Working data below:

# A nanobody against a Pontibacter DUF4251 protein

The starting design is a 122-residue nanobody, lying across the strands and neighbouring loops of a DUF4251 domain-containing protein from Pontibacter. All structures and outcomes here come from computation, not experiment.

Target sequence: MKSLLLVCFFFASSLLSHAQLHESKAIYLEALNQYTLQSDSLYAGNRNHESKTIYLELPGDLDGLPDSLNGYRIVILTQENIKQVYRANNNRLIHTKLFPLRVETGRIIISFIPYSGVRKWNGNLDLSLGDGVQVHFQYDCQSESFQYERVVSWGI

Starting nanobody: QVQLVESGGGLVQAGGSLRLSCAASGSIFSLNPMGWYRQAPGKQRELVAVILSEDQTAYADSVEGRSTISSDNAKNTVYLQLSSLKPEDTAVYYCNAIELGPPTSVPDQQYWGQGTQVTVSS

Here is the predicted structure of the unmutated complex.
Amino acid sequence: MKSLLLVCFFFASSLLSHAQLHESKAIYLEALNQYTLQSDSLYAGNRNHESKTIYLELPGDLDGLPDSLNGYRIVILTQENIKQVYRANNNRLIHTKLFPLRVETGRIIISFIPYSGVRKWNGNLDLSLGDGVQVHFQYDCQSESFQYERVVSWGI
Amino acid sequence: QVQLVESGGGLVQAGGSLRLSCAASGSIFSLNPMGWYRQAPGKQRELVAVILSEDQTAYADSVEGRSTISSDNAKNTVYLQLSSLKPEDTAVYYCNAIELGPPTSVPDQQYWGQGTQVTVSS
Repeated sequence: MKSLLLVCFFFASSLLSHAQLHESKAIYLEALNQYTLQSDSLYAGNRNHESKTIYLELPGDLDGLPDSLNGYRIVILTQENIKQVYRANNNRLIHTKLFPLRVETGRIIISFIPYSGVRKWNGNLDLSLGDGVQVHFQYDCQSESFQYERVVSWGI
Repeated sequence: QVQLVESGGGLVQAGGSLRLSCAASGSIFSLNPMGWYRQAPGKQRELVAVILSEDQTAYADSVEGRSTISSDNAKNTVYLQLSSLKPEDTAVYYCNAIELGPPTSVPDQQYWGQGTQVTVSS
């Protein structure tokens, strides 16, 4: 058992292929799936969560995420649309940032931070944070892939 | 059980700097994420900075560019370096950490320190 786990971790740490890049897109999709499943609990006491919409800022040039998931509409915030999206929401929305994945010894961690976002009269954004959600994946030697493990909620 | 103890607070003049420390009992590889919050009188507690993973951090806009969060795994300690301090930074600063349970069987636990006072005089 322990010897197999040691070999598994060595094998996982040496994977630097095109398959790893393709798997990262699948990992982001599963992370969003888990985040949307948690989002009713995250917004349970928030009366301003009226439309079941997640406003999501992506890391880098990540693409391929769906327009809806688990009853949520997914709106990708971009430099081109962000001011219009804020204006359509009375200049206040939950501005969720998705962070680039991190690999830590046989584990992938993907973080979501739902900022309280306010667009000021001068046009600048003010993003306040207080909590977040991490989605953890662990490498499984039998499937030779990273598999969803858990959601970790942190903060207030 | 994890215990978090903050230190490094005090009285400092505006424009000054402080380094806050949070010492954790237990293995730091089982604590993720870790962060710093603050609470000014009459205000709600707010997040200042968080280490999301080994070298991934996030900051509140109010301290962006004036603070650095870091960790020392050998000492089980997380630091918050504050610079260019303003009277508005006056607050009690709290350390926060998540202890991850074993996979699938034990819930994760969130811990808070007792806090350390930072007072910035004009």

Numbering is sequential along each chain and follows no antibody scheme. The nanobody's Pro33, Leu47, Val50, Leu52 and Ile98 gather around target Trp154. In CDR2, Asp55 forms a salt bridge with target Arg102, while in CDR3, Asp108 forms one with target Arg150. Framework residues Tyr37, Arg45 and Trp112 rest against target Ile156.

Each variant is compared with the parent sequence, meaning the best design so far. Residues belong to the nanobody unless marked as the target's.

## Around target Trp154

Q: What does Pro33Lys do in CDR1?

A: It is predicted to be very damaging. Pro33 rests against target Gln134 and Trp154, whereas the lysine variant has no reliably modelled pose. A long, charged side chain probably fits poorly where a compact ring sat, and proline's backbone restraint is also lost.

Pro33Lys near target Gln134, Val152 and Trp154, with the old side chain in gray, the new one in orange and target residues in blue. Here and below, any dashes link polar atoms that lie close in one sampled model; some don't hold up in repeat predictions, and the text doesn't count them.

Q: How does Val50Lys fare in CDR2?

End of Working data.

### [Work item]
Write out each entry once more, exactly as it was given.

### [Answer to this task]
# A nanobody against a Pontibacter DUF4251 protein

The starting design is a 122-residue nanobody, lying across the strands and neighbouring loops of a DUF4251 domain-containing protein from Pontibacter. All structures and outcomes here come from computation, not experiment.

Target sequence: MKSLLLVCFFFASSLLSHAQLHESKAIYLEALNQYTLQSDSLYAGNRNHESKTIYLELPGDLDGLPDSLNGYRIVILTQENIKQVYRANNNRLIHTKLFPLRVETGRIIISFIPYSGVRKWNGNLDLSLGDGVQVHFQYDCQSESFQYERVVSWGI

Starting nanobody: QVQLVESGGGLVQAGGSLRLSCAASGSIFSLNPMGWYRQAPGKQRELVAVILSEDQTAYADSVEGRSTISSDNAKNTVYLQLSSLKPEDTAVYYCNAIELGPPTSVPDQQYWGQGTQVTVSS

Here is the predicted structure of the unmutated complex.
Amino acid sequence: MKSLLLVCFFFASSLLSHAQLHESKAIYLEALNQYTLQSDSLYAGNRNHESKTIYLELPGDLDGLPDSLNGYRIVILTQENIKQVYRANNNRLIHTKLFPLRVETGRIIISFIPYSGVRKWNGNLDLSLGDGVQVHFQYDCQSESFQYERVVSWGI
Amino acid sequence: QVQLVESGGGLVQAGGSLRLSCAASGSIFSLNPMGWYRQAPGKQRELVAVILSEDQTAYADSVEGRSTISSDNAKNTVYLQLSSLKPEDTAVYYCNAIELGPPTSVPDQQYWGQGTQVTVSS
Repeated sequence: MKSLLLVCFFFASSLLSHAQLHESKAIYLEALNQYTLQSDSLYAGNRNHESKTIYLELPGDLDGLPDSLNGYRIVILTQENIKQVYRANNNRLIHTKLFPLRVETGRIIISFIPYSGVRKWNGNLDLSLGDGVQVHFQYDCQSESFQYERVVSWGI
Repeated sequence: QVQLVESGGGLVQAGGSLRLSCAASGSIFSLNPMGWYRQAPGKQRELVAVILSEDQTAYADSVEGRSTISSDNAKNTVYLQLSSLKPEDTAVYYCNAIELGPPTSVPDQQYWGQGTQVTVSS
């Protein structure tokens, strides 16, 4: 058992292929799936969560995420649309940032931070944070892939 | 059980700097994420900075560019370096950490320190 786990971790740490890049897109999709499943609990006491919409800022040039998931509409915030999206929401929305994945010894961690976002009269954004959600994946030697493990909620 | 103890607070003049420390009992590889919050009188507690993973951090806009969060795994300690301090930074600063349970069987636990006072005089 322990010897197999040691070999598994060595094998996982040496994977630097095109398959790893393709798997990262699948990992982001599963992370969003888990985040949307948690989002009713995250917004349970928030009366301003009226439309079941997640406003999501992506890391880098990540693409391929769906327009809806688990009853949520997914709106990708971009430099081109962000001011219009804020204006359509009375200049206040939950501005969720998705962070680039991190690999830590046989584990992938993907973080979501739902900022309280306010667009000021001068046009600048003010993003306040207080909590977040991490989605953890662990490498499984039998499937030779990273598999969803858990959601970790942190903060207030 | 994890215990978090903050230190490094005090009285400092505006424009000054402080380094806050949070010492954790237990293995730091089982604590993720870790962060710093603050609470000014009459205000709600707010997040200042968080280490999301080994070298991934996030900051509140109010301290962006004036603070650095870091960790020392050998000492089980997380630091918050504050610079260019303003009277508005006056607050009690709290350390926060998540202890991850074993996979699938034990819930994760969130811990808070007792806090350390930072007072910035004009």

Numbering is sequential along each chain and follows no antibody scheme. The nanobody's Pro33, Leu47, Val50, Leu52 and Ile98 gather around target Trp154. In CDR2, Asp55 forms a salt bridge with target Arg102, while in CDR3, Asp108 forms one with target Arg150. Framework residues Tyr37, Arg45 and Trp112 rest against target Ile156.

Each variant is compared with the parent sequence, meaning the best design so far. Residues belong to the nanobody unless marked as the target's.

## Around target Trp154

Q: What does Pro33Lys do in CDR1?

A: It is predicted to be very damaging. Pro33 rests against target Gln134 and Trp154, whereas the lysine variant has no reliably modelled pose. A long, charged side chain probably fits poorly where a compact ring sat, and proline's backbone restraint is also lost.

Pro33Lys near target Gln134, Val152 and Trp154, with the old side chain in gray, the new one in orange and target residues in blue. Here and below, any dashes link polar atoms that lie close in one sampled model; some don't hold up in repeat predictions, and the text doesn't count them.

Q: How does Val50Lys fare in CDR2?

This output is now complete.